--- Records for this exercise ---
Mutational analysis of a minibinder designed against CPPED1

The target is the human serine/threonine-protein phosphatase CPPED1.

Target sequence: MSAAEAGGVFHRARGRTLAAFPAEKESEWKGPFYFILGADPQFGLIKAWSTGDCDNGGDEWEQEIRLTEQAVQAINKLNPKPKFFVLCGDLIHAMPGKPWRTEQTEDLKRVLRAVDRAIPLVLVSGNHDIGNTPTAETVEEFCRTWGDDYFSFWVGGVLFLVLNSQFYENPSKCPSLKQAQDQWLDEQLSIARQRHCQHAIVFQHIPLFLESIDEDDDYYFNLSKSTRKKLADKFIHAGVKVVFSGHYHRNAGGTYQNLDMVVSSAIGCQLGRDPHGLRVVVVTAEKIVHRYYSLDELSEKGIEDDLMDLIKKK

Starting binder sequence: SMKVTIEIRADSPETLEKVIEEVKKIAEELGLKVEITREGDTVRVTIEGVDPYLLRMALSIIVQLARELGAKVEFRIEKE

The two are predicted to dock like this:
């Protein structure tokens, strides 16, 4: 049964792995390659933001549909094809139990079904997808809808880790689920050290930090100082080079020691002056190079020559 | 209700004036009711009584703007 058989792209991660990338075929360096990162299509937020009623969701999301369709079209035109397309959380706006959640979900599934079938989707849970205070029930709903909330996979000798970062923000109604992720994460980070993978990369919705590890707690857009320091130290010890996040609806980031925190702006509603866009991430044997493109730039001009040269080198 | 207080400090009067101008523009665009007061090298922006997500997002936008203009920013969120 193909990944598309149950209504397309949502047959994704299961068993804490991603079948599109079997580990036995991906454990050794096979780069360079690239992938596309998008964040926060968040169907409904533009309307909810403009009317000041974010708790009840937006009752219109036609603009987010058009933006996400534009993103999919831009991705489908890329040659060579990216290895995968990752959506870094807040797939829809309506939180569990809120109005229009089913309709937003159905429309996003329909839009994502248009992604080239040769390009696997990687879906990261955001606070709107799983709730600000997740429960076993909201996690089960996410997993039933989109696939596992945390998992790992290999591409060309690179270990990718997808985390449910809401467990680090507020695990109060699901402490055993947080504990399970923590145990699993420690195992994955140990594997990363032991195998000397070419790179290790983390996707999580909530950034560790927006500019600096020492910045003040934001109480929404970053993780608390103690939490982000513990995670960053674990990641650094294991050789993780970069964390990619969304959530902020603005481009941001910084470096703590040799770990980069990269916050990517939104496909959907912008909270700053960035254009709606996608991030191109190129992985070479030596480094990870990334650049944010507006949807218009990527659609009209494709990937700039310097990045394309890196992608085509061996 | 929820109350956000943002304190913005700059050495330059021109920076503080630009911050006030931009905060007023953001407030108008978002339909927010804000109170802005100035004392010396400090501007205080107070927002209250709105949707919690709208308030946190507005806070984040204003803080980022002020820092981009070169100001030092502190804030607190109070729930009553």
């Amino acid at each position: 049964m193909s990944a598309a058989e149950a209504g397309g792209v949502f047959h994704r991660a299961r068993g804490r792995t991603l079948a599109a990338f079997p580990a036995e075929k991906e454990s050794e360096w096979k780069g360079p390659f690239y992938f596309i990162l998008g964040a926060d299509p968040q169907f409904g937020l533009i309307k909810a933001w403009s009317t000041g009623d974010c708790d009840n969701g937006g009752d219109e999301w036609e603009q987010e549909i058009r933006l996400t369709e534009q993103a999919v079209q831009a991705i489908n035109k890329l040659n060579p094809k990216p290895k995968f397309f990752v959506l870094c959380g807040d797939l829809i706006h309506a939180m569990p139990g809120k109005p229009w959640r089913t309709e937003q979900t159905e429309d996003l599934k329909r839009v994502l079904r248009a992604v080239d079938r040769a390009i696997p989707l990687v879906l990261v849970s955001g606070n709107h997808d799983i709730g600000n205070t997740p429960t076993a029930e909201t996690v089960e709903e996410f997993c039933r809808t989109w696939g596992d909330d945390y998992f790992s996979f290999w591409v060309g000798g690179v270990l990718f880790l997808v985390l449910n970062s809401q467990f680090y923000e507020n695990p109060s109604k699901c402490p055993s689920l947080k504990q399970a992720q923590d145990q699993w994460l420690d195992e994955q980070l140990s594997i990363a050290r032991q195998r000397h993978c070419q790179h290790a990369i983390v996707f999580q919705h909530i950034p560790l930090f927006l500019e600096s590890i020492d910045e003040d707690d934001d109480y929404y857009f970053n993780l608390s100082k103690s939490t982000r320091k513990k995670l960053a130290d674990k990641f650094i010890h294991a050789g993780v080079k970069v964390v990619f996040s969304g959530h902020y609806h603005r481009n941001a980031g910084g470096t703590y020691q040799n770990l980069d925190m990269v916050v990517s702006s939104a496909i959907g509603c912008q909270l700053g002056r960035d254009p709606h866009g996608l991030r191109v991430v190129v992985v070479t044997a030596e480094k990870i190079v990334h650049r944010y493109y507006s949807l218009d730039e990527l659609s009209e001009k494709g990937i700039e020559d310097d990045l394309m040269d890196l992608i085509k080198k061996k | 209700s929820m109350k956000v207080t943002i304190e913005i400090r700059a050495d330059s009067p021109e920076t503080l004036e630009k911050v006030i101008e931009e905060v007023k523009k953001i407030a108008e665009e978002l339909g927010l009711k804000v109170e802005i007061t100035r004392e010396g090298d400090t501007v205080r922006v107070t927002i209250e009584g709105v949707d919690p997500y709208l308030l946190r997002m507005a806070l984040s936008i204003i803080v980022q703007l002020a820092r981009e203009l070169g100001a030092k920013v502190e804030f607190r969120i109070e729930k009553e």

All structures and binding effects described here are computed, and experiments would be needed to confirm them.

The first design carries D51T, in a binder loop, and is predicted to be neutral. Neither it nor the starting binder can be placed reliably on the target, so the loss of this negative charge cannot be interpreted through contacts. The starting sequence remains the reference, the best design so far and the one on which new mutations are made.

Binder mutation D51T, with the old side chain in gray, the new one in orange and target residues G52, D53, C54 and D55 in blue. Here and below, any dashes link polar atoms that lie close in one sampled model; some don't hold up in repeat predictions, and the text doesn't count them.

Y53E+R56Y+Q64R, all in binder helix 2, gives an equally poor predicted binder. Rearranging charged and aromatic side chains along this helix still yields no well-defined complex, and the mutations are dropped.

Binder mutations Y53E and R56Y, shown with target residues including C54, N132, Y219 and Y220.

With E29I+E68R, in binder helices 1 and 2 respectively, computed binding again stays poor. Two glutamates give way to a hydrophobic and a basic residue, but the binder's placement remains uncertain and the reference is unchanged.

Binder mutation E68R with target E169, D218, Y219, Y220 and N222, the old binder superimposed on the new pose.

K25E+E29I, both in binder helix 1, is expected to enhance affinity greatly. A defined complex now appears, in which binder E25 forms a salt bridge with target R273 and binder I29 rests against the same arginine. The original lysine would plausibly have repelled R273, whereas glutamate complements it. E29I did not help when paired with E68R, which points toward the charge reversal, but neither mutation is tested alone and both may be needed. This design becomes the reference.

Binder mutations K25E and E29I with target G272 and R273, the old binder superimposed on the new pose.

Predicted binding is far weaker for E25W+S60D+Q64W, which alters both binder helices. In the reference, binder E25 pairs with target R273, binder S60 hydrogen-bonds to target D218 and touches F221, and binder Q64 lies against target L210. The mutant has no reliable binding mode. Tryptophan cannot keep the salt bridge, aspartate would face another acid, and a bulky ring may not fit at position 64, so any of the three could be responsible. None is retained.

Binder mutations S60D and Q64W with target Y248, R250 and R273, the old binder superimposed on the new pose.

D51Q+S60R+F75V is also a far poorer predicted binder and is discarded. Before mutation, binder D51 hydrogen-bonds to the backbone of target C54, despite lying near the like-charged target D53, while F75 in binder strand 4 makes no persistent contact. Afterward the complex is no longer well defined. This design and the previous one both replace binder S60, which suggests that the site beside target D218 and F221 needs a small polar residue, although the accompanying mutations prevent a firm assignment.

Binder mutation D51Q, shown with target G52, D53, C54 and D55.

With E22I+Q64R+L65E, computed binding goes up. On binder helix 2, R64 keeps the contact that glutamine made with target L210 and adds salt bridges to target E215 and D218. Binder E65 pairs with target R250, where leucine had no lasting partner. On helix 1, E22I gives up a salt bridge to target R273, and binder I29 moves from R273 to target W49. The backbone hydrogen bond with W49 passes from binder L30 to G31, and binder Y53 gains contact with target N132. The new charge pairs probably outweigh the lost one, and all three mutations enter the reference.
---
--- Records for this exercise ---
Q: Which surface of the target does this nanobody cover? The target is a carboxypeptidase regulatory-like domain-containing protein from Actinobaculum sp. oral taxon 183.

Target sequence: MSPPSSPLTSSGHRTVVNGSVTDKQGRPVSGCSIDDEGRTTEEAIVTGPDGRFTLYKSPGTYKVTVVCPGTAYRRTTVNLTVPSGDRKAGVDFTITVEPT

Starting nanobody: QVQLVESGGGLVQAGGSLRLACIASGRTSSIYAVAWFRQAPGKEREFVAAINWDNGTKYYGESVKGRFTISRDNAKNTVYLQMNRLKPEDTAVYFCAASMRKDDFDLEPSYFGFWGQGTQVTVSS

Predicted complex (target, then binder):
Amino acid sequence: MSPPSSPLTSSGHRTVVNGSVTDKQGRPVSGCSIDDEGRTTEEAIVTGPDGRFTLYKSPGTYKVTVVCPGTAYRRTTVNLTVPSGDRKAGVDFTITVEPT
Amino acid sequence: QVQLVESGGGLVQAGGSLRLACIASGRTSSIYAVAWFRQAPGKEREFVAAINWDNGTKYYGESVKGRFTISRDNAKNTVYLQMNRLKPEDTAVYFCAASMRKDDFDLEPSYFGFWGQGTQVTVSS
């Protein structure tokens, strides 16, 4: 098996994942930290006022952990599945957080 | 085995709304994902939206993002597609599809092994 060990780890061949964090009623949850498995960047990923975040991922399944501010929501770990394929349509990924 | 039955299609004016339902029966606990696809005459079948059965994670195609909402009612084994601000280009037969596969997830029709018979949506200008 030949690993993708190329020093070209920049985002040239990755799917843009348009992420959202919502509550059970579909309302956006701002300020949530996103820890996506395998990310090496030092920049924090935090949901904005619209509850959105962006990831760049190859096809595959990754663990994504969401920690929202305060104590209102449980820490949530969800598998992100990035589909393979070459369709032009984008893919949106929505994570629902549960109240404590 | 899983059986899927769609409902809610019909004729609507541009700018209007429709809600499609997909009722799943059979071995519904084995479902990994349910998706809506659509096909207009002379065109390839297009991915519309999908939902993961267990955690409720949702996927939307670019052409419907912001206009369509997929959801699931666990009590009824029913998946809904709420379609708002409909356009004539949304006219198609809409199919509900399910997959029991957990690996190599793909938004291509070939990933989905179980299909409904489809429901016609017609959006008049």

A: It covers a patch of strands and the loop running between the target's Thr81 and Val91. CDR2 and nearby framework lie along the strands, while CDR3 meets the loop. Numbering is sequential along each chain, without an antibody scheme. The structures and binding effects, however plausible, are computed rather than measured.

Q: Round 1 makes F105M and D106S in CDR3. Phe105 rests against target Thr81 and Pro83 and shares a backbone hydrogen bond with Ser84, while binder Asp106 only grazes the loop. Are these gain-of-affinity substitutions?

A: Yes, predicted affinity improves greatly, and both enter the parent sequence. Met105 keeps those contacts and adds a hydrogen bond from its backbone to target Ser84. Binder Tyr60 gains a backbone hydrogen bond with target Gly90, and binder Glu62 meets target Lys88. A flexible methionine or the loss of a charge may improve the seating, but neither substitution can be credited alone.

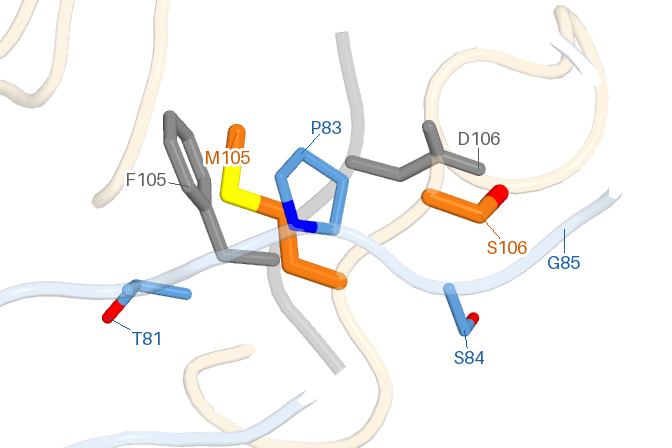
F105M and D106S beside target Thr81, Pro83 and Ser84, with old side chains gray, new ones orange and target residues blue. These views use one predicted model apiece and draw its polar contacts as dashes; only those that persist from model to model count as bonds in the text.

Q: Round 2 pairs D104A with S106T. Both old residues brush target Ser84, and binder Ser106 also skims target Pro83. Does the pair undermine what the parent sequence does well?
---
- _Aim of the exercise_: Pull every line containing the string "loss" out of the data above and copy it.

- _Written solution_:
The first design carries D51T, in a binder loop, and is predicted to be neutral. Neither it nor the starting binder can be placed reliably on the target, so the loss of this negative charge cannot be interpreted through contacts. The starting sequence remains the reference, the best design so far and the one on which new mutations are made.
A: Yes, predicted affinity improves greatly, and both enter the parent sequence. Met105 keeps those contacts and adds a hydrogen bond from its backbone to target Ser84. Binder Tyr60 gains a backbone hydrogen bond with target Gly90, and binder Glu62 meets target Lys88. A flexible methionine or the loss of a charge may improve the seating, but neither substitution can be credited alone.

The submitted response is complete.